● **Assigned task**:
Go through the data line by line and count the lines that hold "What". Reply with the total only.

● **Materials provided**:

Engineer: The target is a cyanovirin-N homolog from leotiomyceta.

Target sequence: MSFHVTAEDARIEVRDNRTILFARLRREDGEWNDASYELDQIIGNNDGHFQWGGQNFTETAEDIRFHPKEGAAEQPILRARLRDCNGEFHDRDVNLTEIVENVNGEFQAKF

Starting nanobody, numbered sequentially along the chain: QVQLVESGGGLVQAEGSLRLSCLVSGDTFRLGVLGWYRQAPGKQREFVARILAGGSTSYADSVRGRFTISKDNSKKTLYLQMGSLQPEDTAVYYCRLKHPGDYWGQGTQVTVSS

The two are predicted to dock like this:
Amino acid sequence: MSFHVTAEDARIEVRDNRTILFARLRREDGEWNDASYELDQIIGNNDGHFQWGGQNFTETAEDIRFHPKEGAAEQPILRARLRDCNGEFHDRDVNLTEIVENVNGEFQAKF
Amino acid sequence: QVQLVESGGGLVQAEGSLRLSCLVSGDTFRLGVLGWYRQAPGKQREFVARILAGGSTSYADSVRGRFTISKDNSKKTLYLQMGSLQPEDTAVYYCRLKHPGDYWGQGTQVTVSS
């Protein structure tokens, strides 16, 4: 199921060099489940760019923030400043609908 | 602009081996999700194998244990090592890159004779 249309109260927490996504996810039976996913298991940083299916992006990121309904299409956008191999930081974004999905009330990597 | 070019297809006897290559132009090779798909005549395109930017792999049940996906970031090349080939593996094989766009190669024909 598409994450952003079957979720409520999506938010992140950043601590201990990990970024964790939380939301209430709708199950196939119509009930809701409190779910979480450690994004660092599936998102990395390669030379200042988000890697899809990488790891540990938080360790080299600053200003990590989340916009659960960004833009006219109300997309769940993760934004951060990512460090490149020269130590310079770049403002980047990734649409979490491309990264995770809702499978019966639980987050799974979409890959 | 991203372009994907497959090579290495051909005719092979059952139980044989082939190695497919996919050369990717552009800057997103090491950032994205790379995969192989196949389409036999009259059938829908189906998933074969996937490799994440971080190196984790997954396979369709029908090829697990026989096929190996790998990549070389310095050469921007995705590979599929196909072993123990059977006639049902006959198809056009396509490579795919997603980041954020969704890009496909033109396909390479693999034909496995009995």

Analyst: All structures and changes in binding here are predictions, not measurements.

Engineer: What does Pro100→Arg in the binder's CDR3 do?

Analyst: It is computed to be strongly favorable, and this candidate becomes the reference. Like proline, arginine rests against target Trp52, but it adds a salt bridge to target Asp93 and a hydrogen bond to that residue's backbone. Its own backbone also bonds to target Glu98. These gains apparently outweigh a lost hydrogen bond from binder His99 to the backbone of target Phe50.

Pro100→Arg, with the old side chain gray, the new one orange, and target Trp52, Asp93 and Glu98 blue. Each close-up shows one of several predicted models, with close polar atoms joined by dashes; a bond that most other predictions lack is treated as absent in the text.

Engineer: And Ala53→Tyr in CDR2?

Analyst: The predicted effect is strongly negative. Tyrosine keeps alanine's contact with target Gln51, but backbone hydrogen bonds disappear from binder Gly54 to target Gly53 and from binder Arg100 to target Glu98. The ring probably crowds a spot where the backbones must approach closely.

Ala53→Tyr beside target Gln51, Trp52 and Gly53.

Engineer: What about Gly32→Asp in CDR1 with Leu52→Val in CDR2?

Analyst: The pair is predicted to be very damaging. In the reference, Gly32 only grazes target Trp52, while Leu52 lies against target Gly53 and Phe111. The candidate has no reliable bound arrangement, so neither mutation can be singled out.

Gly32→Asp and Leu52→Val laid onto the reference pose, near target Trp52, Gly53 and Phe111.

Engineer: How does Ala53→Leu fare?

● **Output of the task**:
2